═══ Material to process

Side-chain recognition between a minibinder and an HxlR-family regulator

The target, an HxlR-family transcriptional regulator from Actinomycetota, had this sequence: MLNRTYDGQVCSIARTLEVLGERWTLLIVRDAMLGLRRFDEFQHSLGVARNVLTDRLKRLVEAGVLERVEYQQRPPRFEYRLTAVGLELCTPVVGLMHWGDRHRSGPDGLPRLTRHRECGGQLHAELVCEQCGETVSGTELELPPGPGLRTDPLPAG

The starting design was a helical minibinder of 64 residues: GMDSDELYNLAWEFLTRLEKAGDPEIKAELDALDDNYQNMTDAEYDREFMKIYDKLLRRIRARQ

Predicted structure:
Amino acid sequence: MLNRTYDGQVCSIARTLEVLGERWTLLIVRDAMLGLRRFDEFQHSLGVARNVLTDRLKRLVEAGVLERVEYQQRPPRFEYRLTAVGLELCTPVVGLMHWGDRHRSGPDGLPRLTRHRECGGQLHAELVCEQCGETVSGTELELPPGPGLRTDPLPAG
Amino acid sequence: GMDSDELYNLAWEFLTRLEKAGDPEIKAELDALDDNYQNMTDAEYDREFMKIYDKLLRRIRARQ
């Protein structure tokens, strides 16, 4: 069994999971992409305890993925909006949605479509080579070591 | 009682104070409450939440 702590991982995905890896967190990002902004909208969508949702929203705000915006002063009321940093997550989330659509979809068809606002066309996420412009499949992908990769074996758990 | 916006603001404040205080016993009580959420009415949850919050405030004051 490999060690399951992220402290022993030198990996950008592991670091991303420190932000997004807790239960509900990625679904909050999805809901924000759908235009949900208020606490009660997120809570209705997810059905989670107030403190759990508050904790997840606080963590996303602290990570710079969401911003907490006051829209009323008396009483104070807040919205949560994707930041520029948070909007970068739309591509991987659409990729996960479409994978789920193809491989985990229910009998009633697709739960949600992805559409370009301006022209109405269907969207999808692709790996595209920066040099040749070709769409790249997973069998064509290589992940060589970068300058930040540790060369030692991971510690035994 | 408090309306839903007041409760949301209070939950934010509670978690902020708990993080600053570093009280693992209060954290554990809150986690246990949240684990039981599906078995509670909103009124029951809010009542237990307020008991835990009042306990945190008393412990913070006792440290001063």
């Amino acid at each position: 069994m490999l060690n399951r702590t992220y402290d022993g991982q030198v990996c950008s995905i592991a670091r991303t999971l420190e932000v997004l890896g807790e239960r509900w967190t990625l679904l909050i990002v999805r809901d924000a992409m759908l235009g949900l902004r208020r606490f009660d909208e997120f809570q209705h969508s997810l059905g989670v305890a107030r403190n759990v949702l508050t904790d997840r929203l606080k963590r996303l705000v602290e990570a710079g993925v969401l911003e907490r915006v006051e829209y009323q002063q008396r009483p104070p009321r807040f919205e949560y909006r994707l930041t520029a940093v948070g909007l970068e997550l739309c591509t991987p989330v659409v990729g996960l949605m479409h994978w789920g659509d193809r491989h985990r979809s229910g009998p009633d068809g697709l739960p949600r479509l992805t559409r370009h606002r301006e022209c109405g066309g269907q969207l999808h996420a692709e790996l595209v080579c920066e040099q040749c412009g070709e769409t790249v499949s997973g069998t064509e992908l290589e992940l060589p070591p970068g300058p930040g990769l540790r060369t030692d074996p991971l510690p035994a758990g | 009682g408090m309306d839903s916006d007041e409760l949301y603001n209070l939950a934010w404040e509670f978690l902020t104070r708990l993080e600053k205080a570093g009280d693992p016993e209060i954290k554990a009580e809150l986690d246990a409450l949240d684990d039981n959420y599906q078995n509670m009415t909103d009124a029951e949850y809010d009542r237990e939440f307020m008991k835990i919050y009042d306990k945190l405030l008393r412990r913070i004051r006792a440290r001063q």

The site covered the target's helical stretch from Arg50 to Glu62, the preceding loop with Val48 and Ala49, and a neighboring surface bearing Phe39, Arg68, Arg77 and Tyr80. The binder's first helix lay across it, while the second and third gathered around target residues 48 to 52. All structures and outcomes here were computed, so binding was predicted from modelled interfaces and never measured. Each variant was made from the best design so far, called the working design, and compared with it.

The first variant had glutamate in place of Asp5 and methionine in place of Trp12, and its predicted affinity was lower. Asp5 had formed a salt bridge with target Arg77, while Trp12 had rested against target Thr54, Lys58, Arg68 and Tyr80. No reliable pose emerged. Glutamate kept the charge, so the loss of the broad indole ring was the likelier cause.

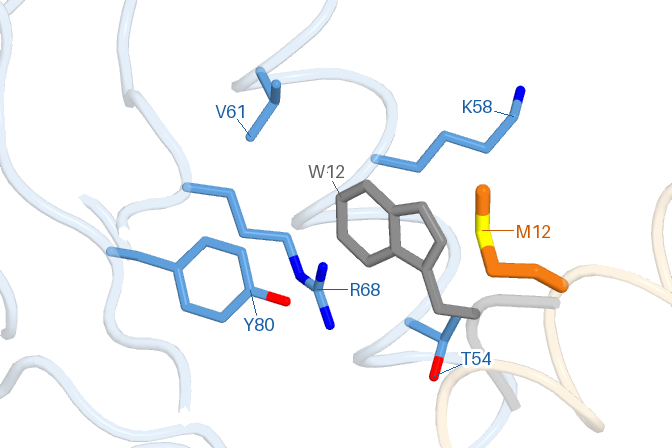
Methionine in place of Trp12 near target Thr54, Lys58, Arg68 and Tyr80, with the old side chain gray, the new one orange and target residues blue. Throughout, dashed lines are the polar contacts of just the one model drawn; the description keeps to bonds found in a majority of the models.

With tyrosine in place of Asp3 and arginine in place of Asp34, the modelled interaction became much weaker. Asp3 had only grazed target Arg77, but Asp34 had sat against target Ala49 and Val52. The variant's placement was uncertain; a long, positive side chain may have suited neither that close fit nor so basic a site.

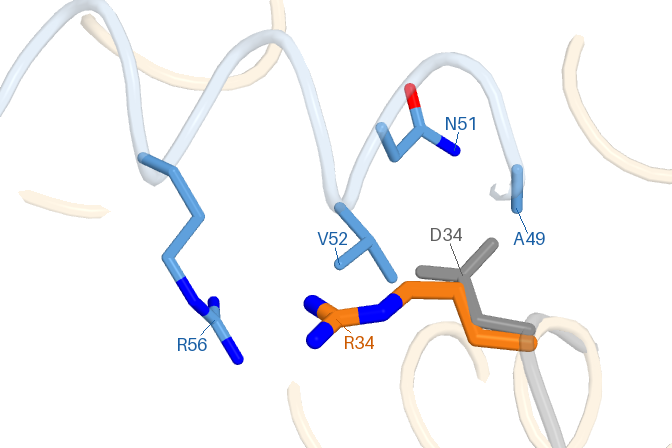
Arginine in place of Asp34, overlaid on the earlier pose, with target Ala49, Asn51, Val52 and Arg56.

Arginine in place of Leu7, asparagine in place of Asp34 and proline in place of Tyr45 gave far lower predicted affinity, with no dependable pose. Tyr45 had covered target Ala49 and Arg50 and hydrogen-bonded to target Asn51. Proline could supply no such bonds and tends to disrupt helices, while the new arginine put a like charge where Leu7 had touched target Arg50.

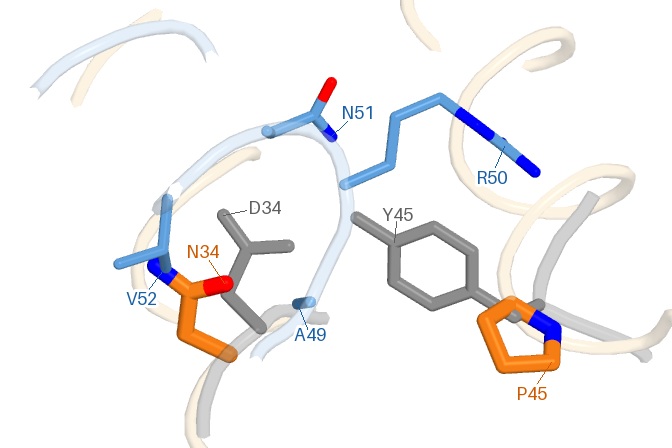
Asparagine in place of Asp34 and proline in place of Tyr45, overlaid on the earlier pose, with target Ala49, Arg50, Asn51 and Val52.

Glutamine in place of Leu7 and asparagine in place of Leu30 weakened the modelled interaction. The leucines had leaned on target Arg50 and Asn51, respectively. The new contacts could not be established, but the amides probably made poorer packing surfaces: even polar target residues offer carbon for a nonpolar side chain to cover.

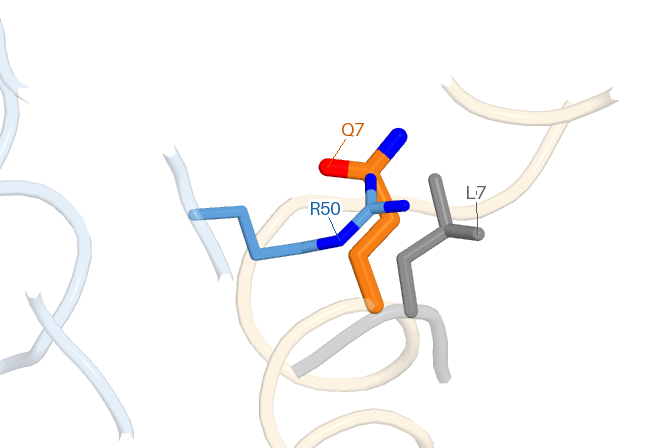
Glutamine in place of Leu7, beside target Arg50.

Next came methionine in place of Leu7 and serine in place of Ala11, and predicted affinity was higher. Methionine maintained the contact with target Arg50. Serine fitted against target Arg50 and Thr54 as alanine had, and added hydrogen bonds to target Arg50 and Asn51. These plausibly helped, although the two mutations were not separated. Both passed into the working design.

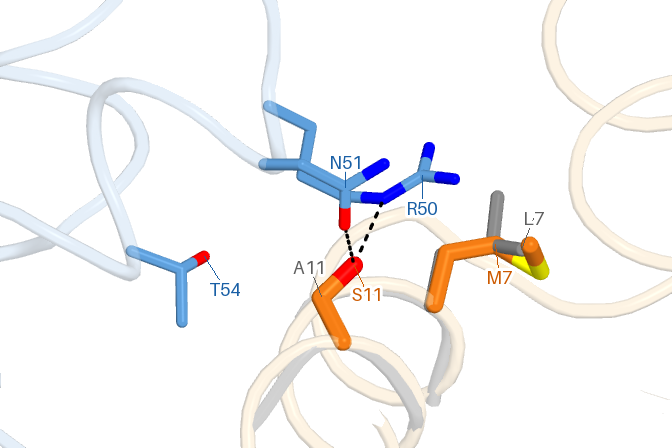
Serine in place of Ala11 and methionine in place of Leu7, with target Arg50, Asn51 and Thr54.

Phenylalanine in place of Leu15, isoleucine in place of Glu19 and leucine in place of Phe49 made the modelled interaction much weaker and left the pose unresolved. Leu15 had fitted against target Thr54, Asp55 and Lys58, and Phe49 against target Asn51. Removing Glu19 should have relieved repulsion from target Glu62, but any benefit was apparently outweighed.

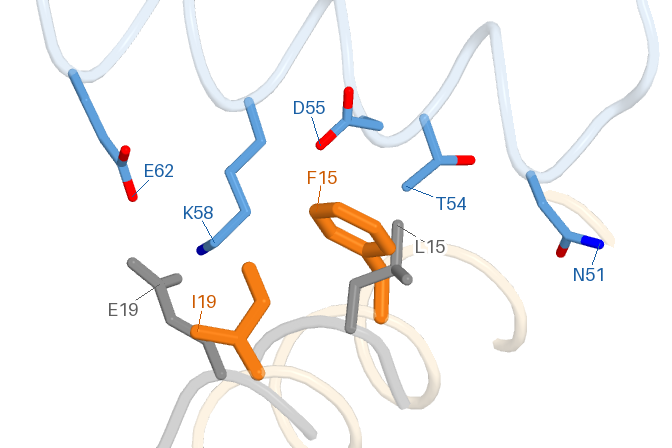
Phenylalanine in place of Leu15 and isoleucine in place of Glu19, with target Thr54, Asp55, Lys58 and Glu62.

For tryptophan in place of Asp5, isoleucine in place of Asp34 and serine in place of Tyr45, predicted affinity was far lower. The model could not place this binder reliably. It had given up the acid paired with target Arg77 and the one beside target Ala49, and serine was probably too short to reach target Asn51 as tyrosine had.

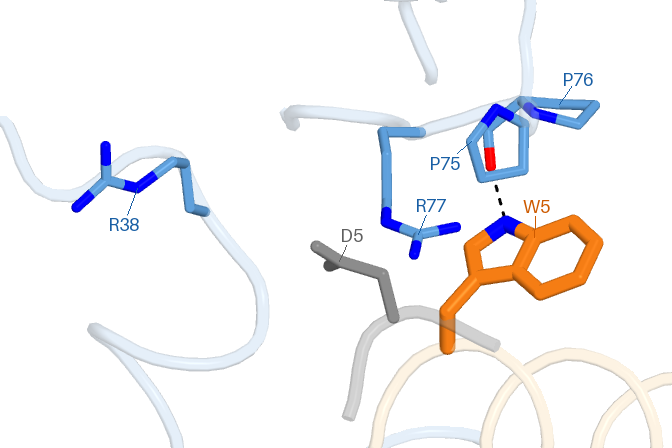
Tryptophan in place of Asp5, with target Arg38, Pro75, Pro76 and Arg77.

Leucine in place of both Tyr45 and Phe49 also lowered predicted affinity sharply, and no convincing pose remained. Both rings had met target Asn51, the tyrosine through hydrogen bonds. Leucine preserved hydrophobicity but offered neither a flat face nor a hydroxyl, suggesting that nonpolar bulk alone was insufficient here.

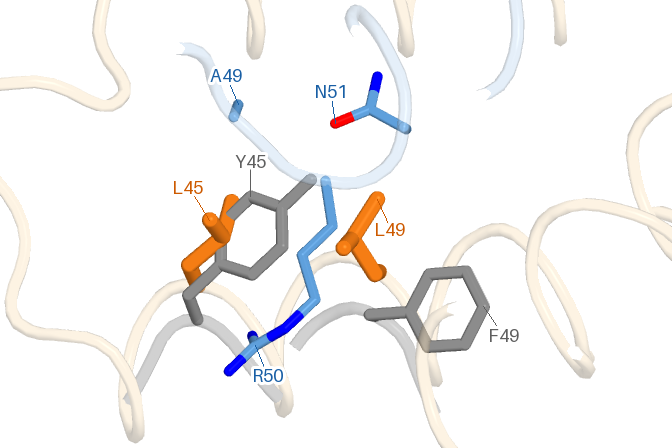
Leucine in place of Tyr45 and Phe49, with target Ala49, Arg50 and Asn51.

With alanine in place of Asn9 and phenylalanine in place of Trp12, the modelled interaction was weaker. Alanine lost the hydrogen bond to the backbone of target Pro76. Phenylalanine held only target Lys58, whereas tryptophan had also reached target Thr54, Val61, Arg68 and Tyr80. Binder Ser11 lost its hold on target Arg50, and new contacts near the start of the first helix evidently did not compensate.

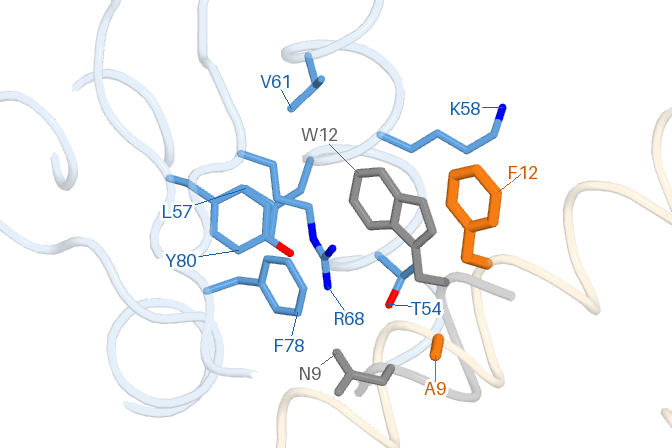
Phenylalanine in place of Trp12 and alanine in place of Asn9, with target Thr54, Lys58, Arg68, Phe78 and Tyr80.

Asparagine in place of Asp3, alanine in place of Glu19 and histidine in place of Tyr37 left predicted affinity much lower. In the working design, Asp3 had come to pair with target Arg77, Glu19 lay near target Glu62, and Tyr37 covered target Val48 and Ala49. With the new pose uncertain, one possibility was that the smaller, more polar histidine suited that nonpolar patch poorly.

══════

→ **Aim of the task**: Leaving pictures out, output the lines of the data above from the one with "Tryptophan in place of Asp5, with" through the one with "Phenylalanine in place of Trp12 and", word for word.

→ **Problem solution**:
Tryptophan in place of Asp5, with target Arg38, Pro75, Pro76 and Arg77.

Leucine in place of both Tyr45 and Phe49 also lowered predicted affinity sharply, and no convincing pose remained. Both rings had met target Asn51, the tyrosine through hydrogen bonds. Leucine preserved hydrophobicity but offered neither a flat face nor a hydroxyl, suggesting that nonpolar bulk alone was insufficient here.

Leucine in place of Tyr45 and Phe49, with target Ala49, Arg50 and Asn51.

With alanine in place of Asn9 and phenylalanine in place of Trp12, the modelled interaction was weaker. Alanine lost the hydrogen bond to the backbone of target Pro76. Phenylalanine held only target Lys58, whereas tryptophan had also reached target Thr54, Val61, Arg68 and Tyr80. Binder Ser11 lost its hold on target Arg50, and new contacts near the start of the first helix evidently did not compensate.

Phenylalanine in place of Trp12 and alanine in place of Asn9, with target Thr54, Lys58, Arg68, Phe78 and Tyr80.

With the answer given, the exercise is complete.